_The task:_
In the entries below, every line with the string "Client" is to be reported.

***** Exercise data *****

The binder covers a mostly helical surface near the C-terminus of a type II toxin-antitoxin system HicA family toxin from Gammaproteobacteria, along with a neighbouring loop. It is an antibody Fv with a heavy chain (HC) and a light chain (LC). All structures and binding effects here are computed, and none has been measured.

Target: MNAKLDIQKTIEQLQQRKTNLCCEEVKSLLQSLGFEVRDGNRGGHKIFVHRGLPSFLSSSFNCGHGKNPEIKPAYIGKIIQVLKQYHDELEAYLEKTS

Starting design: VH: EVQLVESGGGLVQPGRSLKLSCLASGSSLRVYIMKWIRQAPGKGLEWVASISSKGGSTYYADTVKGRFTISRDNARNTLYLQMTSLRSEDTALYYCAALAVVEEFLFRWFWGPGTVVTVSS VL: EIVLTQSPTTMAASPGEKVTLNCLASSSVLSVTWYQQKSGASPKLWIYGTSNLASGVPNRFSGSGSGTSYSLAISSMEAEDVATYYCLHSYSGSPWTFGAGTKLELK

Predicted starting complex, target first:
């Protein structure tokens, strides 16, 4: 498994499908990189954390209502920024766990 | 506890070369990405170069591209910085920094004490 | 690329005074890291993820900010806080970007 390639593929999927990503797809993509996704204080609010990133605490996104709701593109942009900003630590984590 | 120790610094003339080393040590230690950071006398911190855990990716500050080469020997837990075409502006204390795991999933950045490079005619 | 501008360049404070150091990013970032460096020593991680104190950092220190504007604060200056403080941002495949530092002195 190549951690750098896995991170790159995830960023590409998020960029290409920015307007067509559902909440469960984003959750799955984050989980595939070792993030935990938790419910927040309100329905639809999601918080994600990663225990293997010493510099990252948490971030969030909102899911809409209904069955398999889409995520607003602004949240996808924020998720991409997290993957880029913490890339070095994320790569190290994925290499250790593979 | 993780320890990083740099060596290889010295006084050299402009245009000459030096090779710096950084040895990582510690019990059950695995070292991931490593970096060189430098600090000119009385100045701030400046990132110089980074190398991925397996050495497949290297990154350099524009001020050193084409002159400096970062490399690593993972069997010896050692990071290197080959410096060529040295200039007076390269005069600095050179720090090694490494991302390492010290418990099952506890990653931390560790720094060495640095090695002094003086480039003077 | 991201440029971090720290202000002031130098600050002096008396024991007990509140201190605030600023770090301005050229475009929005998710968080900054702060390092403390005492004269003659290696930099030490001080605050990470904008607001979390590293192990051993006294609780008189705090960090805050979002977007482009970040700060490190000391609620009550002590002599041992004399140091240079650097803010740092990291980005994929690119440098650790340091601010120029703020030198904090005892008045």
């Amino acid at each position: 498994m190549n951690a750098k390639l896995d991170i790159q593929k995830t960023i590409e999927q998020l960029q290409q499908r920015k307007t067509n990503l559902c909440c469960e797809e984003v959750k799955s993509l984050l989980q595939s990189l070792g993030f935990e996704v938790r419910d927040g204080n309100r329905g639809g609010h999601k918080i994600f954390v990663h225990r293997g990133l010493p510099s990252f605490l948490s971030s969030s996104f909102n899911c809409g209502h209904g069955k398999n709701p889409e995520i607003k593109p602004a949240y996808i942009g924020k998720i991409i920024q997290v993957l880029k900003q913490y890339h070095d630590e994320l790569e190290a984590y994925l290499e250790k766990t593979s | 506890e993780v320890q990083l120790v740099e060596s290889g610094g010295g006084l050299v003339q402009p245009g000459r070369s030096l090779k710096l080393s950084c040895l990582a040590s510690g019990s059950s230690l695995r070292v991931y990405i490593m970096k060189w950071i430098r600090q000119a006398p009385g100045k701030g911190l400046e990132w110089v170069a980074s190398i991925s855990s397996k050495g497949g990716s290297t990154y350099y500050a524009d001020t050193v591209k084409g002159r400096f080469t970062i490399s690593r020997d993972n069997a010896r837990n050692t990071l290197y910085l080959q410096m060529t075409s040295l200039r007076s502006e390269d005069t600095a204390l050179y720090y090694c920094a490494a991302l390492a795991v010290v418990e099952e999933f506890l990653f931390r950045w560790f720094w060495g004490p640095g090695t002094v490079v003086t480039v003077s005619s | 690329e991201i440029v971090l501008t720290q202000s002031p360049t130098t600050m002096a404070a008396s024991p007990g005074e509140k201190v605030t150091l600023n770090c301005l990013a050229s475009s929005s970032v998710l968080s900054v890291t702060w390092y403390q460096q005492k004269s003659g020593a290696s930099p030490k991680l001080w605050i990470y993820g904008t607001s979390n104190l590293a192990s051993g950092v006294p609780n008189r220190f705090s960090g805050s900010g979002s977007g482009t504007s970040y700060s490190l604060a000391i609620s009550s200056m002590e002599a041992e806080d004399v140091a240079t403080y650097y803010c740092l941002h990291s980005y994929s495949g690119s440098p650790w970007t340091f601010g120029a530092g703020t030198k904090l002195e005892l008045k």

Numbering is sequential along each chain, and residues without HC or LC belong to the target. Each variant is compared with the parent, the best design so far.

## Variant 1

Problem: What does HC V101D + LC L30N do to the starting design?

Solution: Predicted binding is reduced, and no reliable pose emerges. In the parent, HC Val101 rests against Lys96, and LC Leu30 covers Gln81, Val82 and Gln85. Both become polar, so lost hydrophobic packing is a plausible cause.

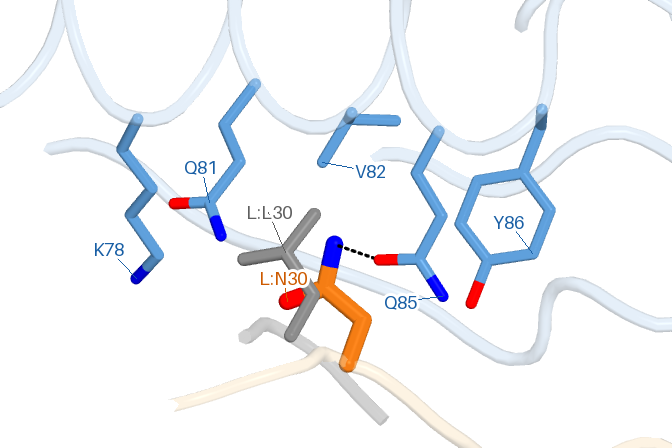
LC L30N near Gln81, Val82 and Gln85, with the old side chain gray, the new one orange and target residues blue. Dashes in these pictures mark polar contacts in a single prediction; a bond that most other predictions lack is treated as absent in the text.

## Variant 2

*****
***** Exercise data *****

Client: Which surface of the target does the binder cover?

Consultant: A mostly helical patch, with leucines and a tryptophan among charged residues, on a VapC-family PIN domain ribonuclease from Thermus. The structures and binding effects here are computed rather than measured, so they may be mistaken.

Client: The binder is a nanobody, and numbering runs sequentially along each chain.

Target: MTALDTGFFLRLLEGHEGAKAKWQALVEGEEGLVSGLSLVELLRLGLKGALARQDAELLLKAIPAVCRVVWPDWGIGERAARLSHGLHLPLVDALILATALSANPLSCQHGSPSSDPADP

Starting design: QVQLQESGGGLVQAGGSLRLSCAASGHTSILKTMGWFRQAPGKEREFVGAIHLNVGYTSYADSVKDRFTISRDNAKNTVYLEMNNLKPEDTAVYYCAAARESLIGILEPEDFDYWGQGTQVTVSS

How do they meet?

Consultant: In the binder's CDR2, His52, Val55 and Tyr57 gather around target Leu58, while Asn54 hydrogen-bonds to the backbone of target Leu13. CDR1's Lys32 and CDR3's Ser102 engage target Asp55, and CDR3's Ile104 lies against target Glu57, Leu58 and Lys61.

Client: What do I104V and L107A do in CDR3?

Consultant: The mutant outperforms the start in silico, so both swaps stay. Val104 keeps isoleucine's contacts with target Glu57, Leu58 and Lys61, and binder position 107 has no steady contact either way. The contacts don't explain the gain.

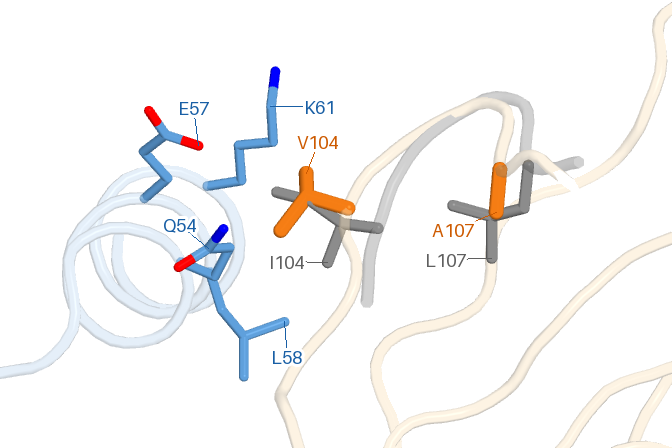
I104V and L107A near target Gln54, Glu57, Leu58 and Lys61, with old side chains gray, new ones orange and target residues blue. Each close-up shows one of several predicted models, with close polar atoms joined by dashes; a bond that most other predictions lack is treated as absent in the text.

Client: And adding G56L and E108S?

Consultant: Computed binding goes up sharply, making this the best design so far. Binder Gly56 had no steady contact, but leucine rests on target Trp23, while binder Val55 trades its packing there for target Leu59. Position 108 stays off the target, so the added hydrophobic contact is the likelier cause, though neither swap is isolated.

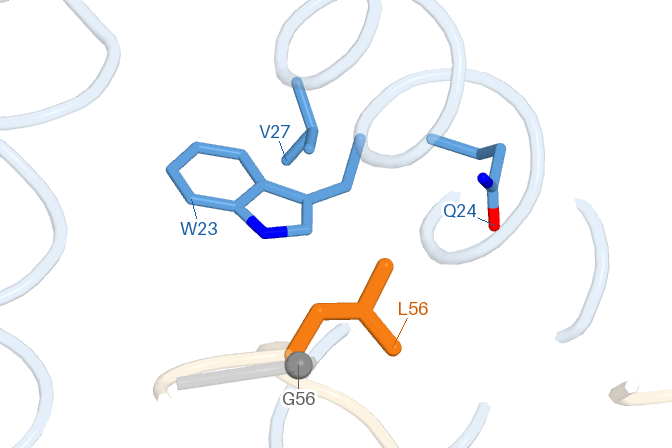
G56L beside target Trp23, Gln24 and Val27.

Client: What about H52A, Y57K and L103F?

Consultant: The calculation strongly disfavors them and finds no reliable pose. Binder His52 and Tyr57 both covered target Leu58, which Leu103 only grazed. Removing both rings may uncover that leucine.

*****
***** Exercise data *****

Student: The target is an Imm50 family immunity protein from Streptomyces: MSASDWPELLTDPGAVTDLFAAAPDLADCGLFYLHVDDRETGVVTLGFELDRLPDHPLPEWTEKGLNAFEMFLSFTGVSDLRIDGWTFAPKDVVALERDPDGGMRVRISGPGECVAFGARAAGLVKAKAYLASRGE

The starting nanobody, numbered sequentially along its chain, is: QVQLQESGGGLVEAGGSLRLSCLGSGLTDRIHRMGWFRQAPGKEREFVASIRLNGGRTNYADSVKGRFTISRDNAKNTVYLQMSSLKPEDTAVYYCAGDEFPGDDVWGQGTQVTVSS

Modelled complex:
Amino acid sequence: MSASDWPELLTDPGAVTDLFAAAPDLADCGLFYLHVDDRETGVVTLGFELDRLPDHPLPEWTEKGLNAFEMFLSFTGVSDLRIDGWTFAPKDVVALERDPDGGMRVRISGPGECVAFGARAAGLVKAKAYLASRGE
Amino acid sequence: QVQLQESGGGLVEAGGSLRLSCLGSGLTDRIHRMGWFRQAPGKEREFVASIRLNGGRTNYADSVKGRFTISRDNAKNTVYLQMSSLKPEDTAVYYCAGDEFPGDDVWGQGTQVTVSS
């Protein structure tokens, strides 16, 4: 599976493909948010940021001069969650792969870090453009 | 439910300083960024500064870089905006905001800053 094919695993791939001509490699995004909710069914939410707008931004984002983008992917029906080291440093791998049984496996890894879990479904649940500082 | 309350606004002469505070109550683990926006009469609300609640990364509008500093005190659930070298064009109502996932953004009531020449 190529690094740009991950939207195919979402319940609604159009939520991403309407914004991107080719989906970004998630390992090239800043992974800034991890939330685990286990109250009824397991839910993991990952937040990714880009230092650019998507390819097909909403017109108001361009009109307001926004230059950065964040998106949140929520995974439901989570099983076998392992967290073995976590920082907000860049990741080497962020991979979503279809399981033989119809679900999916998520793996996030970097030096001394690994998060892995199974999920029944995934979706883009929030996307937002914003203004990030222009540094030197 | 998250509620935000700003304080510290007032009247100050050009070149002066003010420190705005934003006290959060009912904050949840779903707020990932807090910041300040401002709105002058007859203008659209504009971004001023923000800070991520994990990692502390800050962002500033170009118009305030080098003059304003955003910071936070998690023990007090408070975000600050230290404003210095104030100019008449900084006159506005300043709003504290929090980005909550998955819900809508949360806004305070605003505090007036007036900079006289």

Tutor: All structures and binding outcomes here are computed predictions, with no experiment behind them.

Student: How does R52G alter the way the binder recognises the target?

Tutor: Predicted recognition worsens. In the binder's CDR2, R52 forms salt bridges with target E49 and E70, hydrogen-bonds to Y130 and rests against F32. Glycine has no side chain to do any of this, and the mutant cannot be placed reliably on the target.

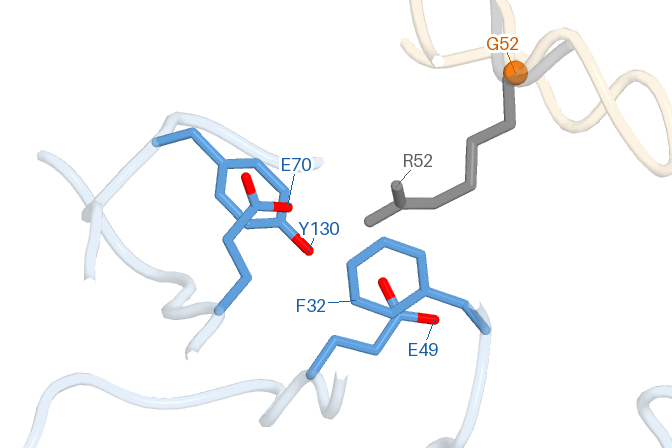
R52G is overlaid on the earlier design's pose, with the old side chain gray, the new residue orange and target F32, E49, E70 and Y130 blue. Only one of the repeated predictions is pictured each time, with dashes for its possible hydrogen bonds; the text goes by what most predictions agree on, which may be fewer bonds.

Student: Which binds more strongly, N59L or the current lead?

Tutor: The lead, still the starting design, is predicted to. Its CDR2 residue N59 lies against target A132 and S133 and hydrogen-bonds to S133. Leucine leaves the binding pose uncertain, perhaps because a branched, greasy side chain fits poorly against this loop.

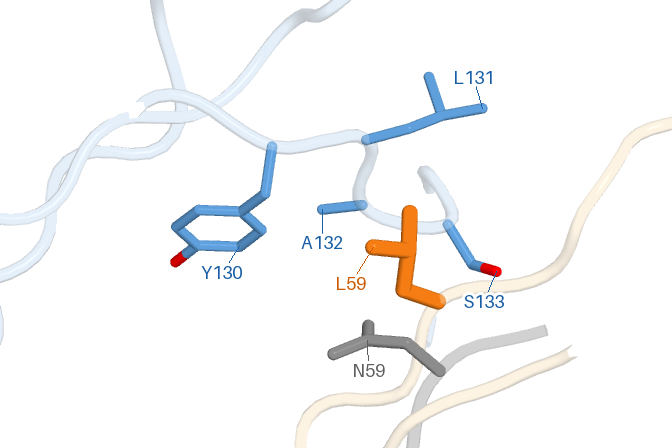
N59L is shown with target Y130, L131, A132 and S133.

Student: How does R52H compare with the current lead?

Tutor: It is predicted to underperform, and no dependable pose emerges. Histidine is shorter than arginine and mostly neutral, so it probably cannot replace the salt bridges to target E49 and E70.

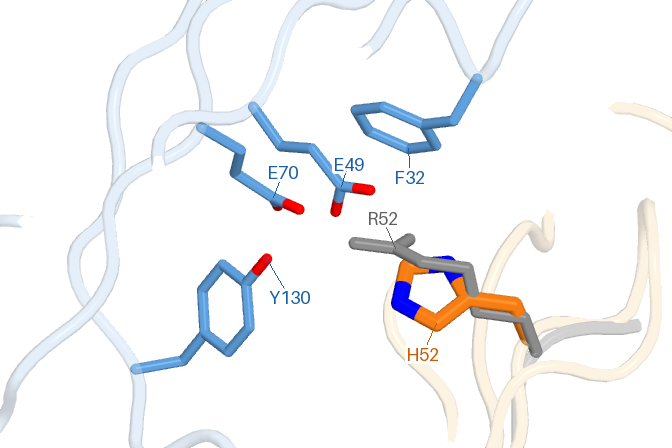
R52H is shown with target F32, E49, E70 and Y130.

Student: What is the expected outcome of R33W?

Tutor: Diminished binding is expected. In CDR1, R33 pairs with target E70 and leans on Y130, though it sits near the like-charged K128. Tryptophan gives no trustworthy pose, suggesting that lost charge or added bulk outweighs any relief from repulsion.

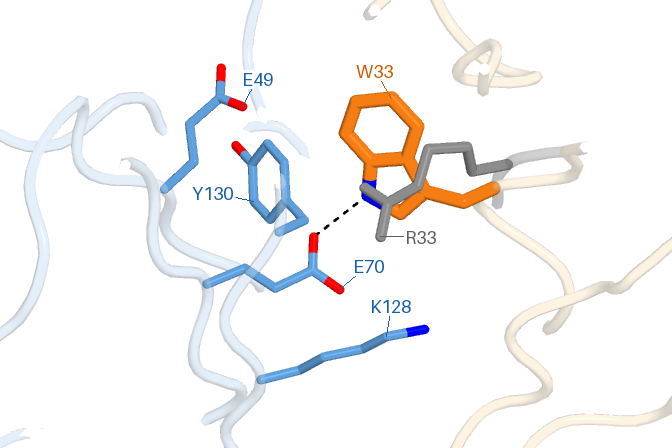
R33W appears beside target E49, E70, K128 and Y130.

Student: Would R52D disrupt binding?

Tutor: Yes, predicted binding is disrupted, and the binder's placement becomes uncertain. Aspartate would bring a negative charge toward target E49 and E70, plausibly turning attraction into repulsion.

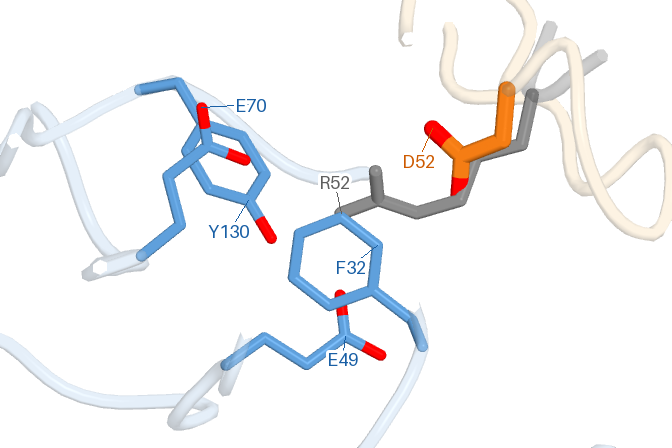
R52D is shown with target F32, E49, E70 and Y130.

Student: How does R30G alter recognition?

*****

_Completed exercise:_
Client: Which surface of the target does the binder cover?
Client: The binder is a nanobody, and numbering runs sequentially along each chain.
Client: What do I104V and L107A do in CDR3?
Client: And adding G56L and E108S?
Client: What about H52A, Y57K and L103F?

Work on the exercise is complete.